Contact: Johan Marulanda / johan.marulanda@georgetown.edu 


WASHINGTON | 1 in 4 people living with HIV will become infected with Hepatitis C (HCV) during their lifetime. The Ryan White HIV/AIDS Program, the federal program that fills in gaps in care for uninsured and underinsured people with HIV to create a nationwide system of care has a major role to play in helping to eliminate HCV among people living with HIV, explain health policy experts in the new issue brief, Eliminating Hepatitis C among People Living with HIV in the United States: Leveraging the Ryan White HIV/AIDS Program to Move Us Forward.

HCV is the most prevalent bloodborne infection in the United States, with 2.4 million American living with the disease leading to 18,000 deaths in 2016. About one in every twenty people with HIV receiving regular medical care has an active HCV infection. HIV treatment advances are leading to major improvements in health for people with HIV, but co-occurring HCV infection can undermine this progress. People with HIV and HCV have worse health outcomes than people who only have HCV; they can experience accelerated progression of liver disease and may have difficulty processing HIV antiretrovirals.

“The Ryan White Program has a central role to play in providing the leadership needed to focus the health system and the HIV community on charting a deliberate path to eliminating HCV among people with HIV in the United States,” highlight the authors.

In the issue brief, Sonia Canzater and Jeffrey S. Crowley of the O’Neill Institute for National and Global Health Law at Georgetown Law, explain how the path to systematically eliminating HCV can be achieved. Informed by a 2018 consultation with people with HIV and HCV, medical and non-medical providers, and federal and state policy and program staff, the policy researchers identify four priority actions:

  1. Comprehensive efforts to overcome financial, clinical, and other barriers to treatment
  2. Better metrics for tracking progress toward elimination
  3. Increased emphasis on re-screening of key populations
  4. Strengthened planning and commitment to HCV elimination in states, communities, and clinics

These recommendations work in tandem with actions the U.S. Department of Health and Human Services and the Health Resources and Services Administration are taking to respond to HCV among people living with HIV. This project is supported by a grant from Gilead Sciences, Inc. Gilead Sciences, Inc. has had no input into the development of or content of this policy brief.

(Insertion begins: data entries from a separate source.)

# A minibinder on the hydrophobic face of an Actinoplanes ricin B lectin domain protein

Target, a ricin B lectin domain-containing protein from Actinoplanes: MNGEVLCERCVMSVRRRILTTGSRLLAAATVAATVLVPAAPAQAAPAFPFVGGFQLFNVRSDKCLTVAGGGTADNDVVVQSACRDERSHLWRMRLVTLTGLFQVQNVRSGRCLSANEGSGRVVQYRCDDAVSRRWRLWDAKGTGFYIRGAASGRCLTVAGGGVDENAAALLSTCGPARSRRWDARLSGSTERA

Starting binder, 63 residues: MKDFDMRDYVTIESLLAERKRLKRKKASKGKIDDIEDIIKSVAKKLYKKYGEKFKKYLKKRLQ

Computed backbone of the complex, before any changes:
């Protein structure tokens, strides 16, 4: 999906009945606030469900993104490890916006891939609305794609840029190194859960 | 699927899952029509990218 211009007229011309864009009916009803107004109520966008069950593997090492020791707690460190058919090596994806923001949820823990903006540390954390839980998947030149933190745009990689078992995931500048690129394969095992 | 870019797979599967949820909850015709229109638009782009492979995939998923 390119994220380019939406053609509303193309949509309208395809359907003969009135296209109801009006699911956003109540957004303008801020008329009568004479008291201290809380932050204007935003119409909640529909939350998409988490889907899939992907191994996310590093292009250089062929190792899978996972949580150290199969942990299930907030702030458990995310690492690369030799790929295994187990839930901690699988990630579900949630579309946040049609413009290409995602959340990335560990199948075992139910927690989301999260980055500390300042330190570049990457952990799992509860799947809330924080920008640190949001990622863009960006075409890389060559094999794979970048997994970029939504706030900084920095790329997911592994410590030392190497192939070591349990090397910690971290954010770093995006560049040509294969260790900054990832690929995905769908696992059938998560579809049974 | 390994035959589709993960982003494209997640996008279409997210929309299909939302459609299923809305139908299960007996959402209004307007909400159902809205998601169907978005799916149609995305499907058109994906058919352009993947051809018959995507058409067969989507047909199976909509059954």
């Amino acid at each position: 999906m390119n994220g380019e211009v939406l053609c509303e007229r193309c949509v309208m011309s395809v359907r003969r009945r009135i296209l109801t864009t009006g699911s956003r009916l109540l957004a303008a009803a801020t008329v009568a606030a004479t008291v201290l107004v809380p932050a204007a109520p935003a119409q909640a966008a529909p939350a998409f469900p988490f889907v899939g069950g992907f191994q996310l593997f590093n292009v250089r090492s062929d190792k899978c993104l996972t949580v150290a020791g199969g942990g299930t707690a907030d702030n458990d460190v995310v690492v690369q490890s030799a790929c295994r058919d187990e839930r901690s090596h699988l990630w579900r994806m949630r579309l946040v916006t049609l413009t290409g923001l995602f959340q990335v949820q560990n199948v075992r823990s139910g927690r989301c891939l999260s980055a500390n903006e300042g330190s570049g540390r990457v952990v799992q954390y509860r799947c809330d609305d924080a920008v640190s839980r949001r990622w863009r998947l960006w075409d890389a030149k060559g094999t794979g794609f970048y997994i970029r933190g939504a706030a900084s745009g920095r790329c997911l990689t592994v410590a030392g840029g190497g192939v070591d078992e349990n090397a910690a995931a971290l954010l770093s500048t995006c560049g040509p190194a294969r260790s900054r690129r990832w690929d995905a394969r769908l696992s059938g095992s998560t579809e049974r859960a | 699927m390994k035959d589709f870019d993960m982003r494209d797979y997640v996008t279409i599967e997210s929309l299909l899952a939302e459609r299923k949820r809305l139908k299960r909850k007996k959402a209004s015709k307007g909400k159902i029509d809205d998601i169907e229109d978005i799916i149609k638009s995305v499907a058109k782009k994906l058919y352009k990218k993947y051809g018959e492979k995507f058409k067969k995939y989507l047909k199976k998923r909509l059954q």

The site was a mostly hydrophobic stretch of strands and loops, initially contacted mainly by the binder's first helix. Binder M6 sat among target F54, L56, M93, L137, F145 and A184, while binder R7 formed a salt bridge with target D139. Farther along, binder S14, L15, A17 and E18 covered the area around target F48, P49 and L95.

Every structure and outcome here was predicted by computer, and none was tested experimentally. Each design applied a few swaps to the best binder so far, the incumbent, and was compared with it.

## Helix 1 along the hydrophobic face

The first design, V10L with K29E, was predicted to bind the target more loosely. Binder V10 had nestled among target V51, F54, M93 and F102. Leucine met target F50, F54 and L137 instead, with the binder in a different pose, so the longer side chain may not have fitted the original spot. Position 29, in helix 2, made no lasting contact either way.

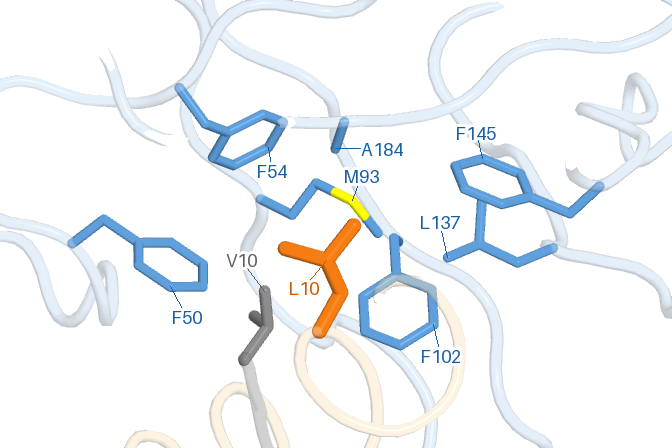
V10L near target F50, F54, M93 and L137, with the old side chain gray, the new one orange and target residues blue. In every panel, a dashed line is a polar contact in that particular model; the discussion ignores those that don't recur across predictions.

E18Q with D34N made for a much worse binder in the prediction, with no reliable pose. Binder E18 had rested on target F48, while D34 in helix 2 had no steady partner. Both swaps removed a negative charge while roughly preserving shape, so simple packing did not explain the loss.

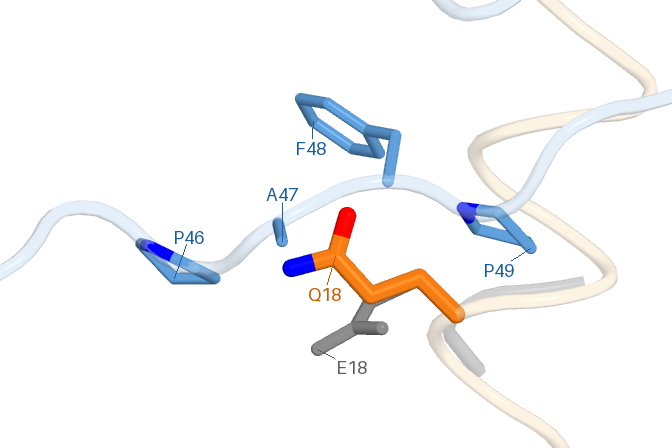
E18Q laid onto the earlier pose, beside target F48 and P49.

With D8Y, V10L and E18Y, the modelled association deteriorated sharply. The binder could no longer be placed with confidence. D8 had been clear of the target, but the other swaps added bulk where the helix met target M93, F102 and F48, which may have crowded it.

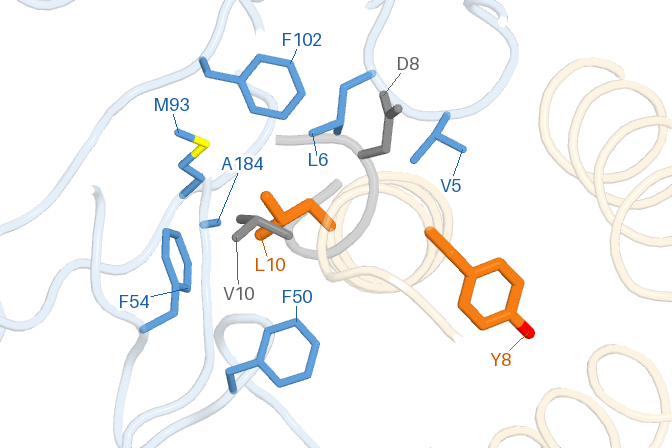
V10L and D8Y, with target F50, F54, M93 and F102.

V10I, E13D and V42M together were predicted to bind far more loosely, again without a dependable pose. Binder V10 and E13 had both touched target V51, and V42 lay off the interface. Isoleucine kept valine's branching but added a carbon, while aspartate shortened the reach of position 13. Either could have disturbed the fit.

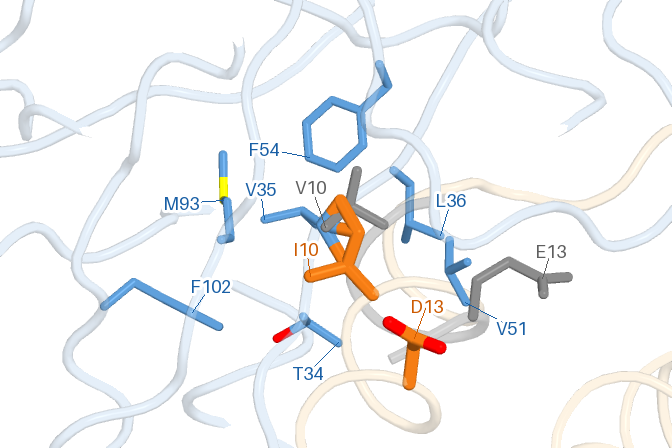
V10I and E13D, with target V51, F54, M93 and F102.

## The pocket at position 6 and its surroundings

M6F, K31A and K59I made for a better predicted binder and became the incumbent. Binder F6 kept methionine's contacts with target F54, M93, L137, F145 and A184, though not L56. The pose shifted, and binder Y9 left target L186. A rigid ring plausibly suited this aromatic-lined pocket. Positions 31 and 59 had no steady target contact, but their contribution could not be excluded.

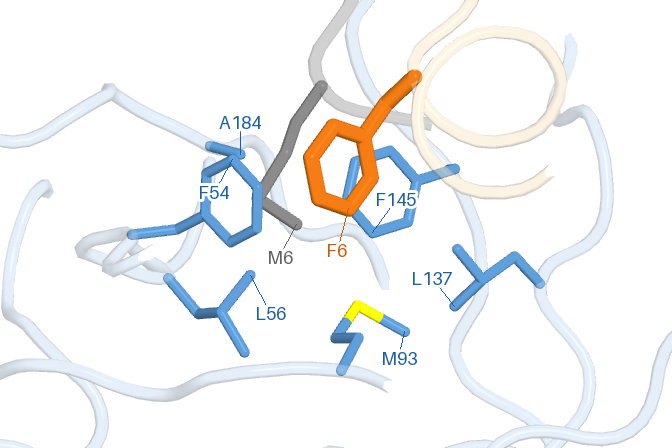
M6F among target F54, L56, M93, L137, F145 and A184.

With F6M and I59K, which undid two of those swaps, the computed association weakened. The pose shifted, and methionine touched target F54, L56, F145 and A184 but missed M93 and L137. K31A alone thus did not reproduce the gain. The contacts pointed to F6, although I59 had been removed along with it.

The O’Neill Institute for National and Global Health Law at Georgetown University Law Center is the premier center for health law, scholarship, and policy. Its mission is to contribute to a more powerful and deeper understanding of the multiple ways in which law can be used to improve the public’s health, using objective evidence as a measure. The O’Neill Institute seeks to advance scholarship, science, research, and teaching that will encourage key decision-makers in the public, private, and civil society to employ the law as a positive tool for enabling more people in the United States and throughout the world to lead healthier lives.